Jenseits von Fairness und politischer Kultur – der neue van der Bellen

Ein besonders unappetlicher Untergriff des “neuen” van der Bellen: Beim Wahlkampfauftakt der Grünen in Graz hat er behauptet, das LIF habe im Fall Omofuma zu wenig offensiv agiert zu haben; eine unsympathische Brüskierung eines verdienten liberalen Politikers, Volker Kier, der sich gerade im Bereich der Menschenrechte und der Asylpolitik durch seinen Einsatz einen guten Namen bei Migrantinnen und Migranten geschaffen hat.  Eine menschliche Fehlleistung, die ich Alexander van der Bellen nie zugetraut hätte; und Volker Kier auch nicht.

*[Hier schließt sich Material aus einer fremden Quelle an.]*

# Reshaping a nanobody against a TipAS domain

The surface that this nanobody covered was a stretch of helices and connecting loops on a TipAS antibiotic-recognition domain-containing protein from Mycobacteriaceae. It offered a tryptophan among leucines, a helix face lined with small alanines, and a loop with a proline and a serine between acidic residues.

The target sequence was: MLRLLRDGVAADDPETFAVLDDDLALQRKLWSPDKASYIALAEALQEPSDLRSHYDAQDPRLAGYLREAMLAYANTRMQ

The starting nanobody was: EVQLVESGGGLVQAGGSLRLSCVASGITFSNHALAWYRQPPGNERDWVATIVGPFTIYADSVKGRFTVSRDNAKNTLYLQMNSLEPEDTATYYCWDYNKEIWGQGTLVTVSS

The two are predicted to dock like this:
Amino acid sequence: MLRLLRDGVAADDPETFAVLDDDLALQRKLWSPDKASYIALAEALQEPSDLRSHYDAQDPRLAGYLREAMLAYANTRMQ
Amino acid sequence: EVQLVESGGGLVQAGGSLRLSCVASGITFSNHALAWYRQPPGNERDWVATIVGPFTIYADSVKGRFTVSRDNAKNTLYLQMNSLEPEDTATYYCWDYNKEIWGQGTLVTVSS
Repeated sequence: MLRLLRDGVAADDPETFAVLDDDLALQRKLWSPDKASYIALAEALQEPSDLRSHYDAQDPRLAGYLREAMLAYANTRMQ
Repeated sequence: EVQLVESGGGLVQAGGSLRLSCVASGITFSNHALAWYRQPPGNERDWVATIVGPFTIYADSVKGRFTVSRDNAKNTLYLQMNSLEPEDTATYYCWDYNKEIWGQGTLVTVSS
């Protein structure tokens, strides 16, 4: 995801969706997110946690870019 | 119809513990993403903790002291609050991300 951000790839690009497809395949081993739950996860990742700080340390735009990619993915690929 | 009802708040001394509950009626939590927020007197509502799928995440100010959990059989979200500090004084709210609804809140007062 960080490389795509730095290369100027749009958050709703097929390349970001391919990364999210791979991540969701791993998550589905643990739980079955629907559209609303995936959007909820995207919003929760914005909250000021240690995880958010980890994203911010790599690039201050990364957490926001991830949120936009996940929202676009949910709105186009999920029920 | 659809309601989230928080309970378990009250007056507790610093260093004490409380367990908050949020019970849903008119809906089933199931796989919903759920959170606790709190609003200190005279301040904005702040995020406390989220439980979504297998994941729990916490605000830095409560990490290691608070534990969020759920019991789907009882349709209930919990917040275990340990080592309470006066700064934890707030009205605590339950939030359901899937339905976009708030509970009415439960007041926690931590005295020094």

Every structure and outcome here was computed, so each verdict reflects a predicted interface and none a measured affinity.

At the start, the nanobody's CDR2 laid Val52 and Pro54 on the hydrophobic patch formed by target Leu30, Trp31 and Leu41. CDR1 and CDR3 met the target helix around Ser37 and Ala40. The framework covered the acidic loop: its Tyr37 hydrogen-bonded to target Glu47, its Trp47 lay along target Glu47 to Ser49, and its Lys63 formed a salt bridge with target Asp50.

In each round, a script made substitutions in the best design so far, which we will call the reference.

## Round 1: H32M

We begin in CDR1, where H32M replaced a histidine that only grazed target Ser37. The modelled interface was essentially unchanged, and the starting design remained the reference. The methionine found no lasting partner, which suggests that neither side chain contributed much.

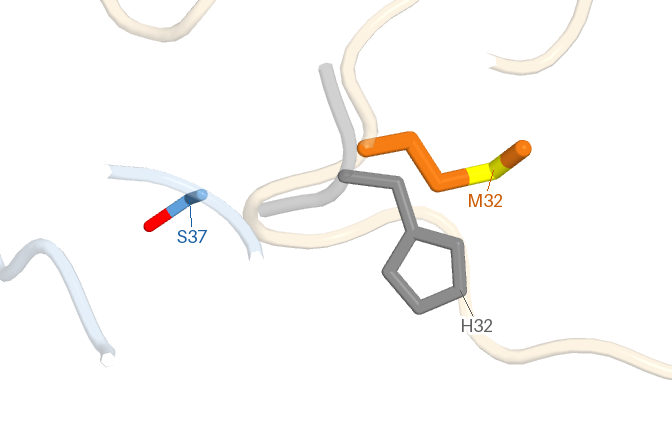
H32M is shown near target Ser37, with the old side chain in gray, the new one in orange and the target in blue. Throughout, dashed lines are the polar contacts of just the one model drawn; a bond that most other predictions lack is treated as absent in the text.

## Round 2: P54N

Van der Bellen weiß genau, dass Volker Kier namens des LIF im Parlament 1999 einen Antrag auf Einsetzung eines Untersuchungsausschusses gestellt hatte, während es die Grünen bei einer dringlichen Anfrage belassen hatten.

Die Panik der Grünen ist verständlich; nicht aber das Niveau, auf dem sie derzeit ihren Wahlkampf führen. Offensiv gegen jene, die menschenverachtende Politik betreiben, das BZÖ oder die FPÖ – ok. Schärfste Kritik an den Regierungsparteien – verständlich. Aber gerade auf jene loszugehen, mit denen man noch die größten Gemeinsamkeiten hat? Hat van der Bellen diesen Stil bei seinem Mittagessen mit Peter Westentaler gelernt?